So ever since this awful experience, I just have not felt myself. I have had this feeling, its a combination of anxiety, depression, and just this overall weird feeling in my head. I have dealt with anxiety and depression previously in my life, but never as bad as this. The weird feeling is hard to describe. Its almost like everything in my brain is just off, I don't know how else to describe it. I also have been dealing with brain fog. This feeling comes and goes. Some days it is really bad, some days I feel fine. Some days I feel awful at the beginning of the day, but am fine later in the day. There have been two times I have felt fine for a period of a few days, and thought that I was better, only to have the feeling come back.

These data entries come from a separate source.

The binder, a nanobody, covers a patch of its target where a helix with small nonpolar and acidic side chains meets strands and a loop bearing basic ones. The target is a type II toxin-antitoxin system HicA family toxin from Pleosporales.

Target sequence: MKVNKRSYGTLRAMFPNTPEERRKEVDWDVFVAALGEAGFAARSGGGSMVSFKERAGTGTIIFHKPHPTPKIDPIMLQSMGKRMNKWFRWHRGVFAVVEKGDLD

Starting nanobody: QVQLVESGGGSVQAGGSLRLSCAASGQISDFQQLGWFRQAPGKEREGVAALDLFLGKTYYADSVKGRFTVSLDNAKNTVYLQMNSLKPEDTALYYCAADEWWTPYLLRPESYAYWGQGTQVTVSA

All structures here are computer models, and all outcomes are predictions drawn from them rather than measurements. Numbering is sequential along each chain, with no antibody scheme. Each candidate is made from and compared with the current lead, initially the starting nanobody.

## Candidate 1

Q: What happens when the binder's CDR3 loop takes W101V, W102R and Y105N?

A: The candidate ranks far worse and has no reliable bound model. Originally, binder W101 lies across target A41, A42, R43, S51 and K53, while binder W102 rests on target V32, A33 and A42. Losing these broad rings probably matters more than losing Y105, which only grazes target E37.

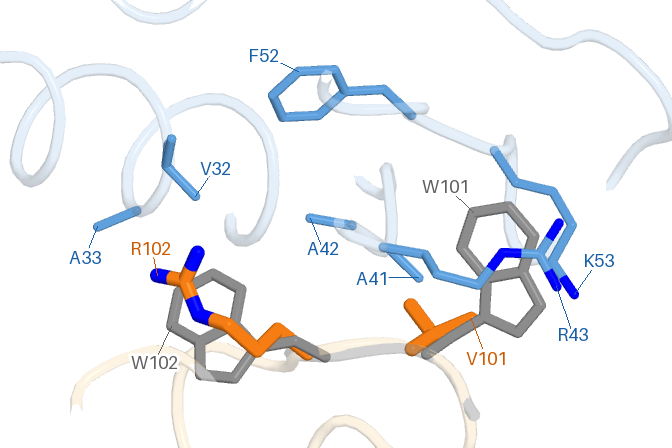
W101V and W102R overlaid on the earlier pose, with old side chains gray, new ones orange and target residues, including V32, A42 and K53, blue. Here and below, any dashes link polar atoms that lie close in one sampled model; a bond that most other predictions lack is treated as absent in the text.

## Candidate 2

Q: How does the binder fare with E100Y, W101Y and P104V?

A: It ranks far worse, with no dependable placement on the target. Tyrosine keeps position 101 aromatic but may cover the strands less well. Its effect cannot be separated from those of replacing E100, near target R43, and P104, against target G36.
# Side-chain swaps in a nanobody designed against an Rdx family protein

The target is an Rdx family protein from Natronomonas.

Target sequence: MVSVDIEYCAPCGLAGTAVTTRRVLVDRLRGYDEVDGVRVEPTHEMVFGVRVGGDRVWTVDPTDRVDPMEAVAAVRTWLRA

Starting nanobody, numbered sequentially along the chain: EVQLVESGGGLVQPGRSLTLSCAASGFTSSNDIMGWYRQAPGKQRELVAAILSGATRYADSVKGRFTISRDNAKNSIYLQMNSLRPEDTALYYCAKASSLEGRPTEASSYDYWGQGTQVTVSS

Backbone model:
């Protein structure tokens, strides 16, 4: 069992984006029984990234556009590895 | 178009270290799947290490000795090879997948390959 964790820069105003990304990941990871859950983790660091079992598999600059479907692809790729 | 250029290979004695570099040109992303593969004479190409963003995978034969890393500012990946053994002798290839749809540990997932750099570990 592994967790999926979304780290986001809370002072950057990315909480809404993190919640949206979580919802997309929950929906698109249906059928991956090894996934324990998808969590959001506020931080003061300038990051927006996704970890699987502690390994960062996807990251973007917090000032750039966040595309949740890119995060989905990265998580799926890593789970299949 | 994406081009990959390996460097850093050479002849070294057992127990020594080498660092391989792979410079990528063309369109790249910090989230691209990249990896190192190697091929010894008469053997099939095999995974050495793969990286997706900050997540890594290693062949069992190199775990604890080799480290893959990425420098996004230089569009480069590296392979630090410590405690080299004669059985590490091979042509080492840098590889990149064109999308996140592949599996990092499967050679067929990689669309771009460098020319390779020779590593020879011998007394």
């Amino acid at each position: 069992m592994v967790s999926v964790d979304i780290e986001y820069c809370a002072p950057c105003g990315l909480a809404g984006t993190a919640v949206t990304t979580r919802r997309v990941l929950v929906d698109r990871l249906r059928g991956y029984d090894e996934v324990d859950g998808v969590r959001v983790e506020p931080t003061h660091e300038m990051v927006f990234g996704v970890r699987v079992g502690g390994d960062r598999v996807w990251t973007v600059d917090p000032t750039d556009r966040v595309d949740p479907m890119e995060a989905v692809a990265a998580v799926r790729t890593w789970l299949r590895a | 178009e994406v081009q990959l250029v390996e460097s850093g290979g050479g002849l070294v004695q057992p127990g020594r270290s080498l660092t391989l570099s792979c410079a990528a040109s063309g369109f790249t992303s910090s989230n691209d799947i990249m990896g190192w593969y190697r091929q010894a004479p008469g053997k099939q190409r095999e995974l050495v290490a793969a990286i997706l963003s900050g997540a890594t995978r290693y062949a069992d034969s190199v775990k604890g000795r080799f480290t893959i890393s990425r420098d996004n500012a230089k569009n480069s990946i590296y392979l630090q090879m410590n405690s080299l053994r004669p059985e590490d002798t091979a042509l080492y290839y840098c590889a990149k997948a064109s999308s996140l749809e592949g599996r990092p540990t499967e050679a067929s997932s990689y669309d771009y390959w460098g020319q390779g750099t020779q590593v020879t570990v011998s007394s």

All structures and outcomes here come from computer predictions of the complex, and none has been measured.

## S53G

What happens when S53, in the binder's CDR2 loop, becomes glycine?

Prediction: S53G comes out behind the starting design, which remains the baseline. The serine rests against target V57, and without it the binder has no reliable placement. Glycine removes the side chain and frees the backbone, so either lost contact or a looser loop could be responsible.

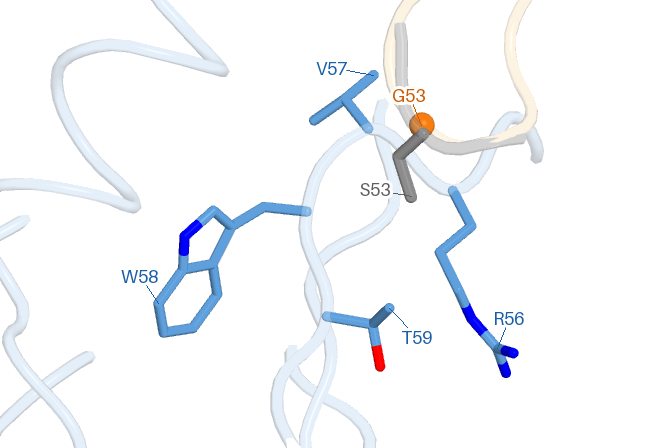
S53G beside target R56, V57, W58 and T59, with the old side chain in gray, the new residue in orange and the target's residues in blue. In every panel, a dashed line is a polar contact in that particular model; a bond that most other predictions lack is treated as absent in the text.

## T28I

I have told my parents that I have not been feeling right, but not that it started after doing acid. They are the type of parents that don't even like me smoking a little weed, I feel like them finding out I did acid would just make things a lot worse. My mom thinks I need to be on a higher dose of medicine (I take prozac for anxiety) or that I should go back to being on paxil, which I was on in the past. Would this help?

I have an appointment with the counseling center at my college on wednesday. I have heard they are helpful. I am tired of keeping this all to myself. I plan on telling the counselor the whole story. It is 100% confidential, and if they are not helpful, I can just not go back.

Basically I am just really scared and confused right now. I am scared because I don't know if I will ever get better. I was never the happiest person in the world, but I am realizing now how great my life was before all this happened. I would give anything to go back to that time.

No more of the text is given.